Data items
|---|

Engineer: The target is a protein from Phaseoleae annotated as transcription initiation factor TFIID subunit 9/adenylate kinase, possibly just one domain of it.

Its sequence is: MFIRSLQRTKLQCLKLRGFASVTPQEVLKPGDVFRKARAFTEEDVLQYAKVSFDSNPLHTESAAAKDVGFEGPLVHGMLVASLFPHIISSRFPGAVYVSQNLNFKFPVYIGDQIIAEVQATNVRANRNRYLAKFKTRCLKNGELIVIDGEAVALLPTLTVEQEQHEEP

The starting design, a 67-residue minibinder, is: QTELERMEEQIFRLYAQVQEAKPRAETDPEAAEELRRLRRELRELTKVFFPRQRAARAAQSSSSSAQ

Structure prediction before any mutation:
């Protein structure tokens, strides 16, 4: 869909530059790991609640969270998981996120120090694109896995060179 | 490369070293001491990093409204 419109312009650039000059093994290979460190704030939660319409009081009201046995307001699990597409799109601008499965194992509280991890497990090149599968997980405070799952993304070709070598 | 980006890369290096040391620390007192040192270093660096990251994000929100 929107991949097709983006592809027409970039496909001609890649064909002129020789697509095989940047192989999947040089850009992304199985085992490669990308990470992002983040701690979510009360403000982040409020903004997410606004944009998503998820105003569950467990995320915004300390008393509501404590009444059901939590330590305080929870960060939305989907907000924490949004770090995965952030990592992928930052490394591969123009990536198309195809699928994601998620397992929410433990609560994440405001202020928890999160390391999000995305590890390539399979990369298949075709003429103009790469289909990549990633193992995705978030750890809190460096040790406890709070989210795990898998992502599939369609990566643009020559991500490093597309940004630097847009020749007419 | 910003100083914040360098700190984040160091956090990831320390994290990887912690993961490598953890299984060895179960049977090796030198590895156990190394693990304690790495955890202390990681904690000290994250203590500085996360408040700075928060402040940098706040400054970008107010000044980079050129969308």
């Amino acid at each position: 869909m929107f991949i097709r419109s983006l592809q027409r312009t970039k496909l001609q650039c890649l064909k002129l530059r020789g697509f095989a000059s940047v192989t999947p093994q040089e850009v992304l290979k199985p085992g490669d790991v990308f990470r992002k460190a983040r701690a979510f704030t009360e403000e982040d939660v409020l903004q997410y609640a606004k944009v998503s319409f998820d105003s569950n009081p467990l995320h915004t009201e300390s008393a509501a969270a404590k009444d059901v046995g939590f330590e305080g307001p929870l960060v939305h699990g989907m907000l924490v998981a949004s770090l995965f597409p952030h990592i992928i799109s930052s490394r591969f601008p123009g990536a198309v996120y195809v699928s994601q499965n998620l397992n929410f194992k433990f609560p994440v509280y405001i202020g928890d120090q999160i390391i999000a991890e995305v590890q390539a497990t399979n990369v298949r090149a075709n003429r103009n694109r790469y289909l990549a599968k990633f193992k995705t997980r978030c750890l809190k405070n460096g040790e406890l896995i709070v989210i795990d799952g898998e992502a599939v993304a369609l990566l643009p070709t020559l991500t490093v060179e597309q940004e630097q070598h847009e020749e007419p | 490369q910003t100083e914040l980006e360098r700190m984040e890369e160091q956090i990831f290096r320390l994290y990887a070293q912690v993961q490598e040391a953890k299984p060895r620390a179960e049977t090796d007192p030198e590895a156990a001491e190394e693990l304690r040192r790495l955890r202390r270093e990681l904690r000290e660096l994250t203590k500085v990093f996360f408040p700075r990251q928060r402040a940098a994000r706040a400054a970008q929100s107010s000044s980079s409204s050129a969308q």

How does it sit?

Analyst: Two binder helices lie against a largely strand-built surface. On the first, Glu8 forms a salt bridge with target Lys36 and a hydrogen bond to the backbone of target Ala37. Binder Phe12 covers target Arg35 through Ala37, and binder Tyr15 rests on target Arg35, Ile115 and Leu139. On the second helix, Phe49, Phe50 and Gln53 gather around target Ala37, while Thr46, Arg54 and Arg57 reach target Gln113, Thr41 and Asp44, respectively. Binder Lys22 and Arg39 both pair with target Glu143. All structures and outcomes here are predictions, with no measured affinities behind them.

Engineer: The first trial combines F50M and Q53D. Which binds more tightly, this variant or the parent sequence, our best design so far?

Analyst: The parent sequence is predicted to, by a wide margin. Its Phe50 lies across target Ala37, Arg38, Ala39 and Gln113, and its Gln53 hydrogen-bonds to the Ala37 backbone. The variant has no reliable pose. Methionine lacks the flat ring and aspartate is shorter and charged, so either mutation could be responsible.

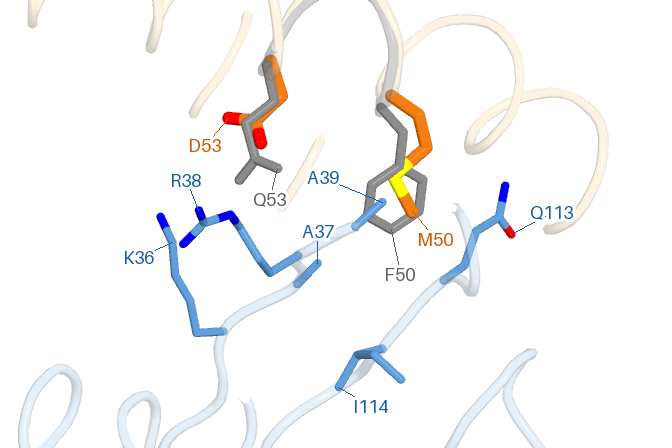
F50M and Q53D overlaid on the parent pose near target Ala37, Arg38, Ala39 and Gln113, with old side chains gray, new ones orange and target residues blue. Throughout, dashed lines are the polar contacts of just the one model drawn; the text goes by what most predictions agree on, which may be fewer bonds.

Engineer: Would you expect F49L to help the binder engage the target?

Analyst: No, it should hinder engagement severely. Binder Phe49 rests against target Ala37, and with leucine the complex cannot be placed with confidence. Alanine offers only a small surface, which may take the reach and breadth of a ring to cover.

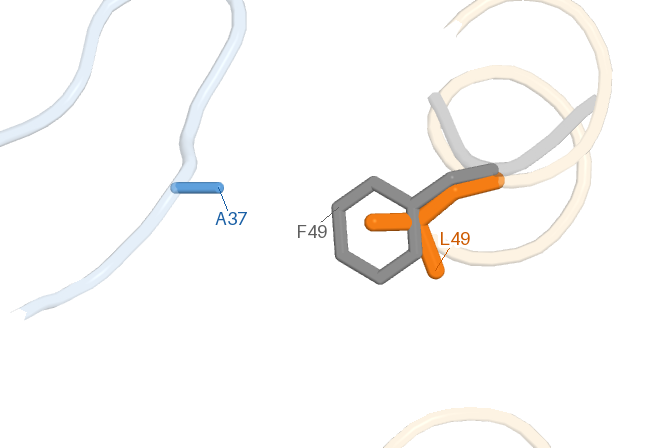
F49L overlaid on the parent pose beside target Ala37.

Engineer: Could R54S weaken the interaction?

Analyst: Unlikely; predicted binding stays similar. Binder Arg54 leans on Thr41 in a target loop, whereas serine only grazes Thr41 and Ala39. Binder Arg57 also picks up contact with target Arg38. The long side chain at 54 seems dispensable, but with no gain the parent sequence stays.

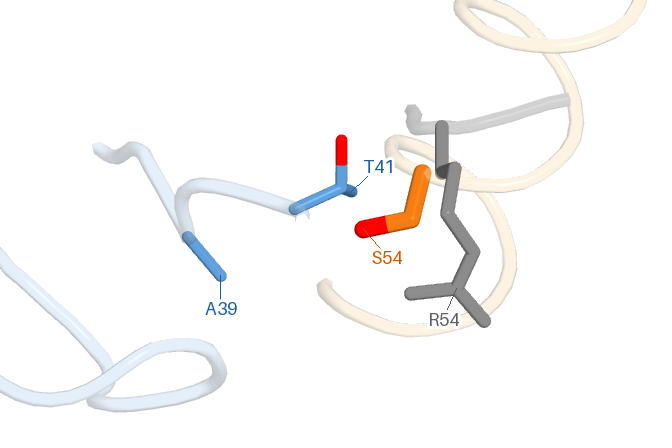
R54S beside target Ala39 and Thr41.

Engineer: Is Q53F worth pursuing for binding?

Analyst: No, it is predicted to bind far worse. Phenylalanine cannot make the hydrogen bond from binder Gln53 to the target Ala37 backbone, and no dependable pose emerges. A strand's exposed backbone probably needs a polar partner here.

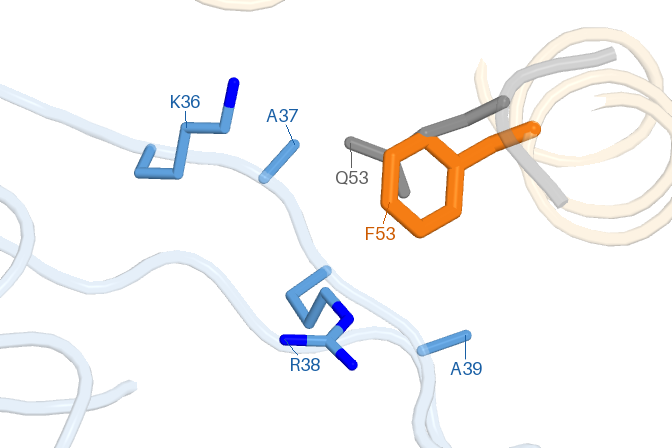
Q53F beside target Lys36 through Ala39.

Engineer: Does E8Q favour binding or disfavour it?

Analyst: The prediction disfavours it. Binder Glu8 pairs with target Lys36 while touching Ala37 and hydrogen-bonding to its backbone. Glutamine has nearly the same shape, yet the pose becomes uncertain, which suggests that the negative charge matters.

|---|

Copy only these lines from the records above, exactly: the one with "Analyst: No, it should", the one with "Engineer: Does E8Q", and those between. Skip the pictures.

__RESPONSE AREA__:
Analyst: No, it should hinder engagement severely. Binder Phe49 rests against target Ala37, and with leucine the complex cannot be placed with confidence. Alanine offers only a small surface, which may take the reach and breadth of a ring to cover.

F49L overlaid on the parent pose beside target Ala37.

Engineer: Could R54S weaken the interaction?

Analyst: Unlikely; predicted binding stays similar. Binder Arg54 leans on Thr41 in a target loop, whereas serine only grazes Thr41 and Ala39. Binder Arg57 also picks up contact with target Arg38. The long side chain at 54 seems dispensable, but with no gain the parent sequence stays.

R54S beside target Ala39 and Thr41.

Engineer: Is Q53F worth pursuing for binding?

Analyst: No, it is predicted to bind far worse. Phenylalanine cannot make the hydrogen bond from binder Gln53 to the target Ala37 backbone, and no dependable pose emerges. A strand's exposed backbone probably needs a polar partner here.

Q53F beside target Lys36 through Ala39.

Engineer: Does E8Q favour binding or disfavour it?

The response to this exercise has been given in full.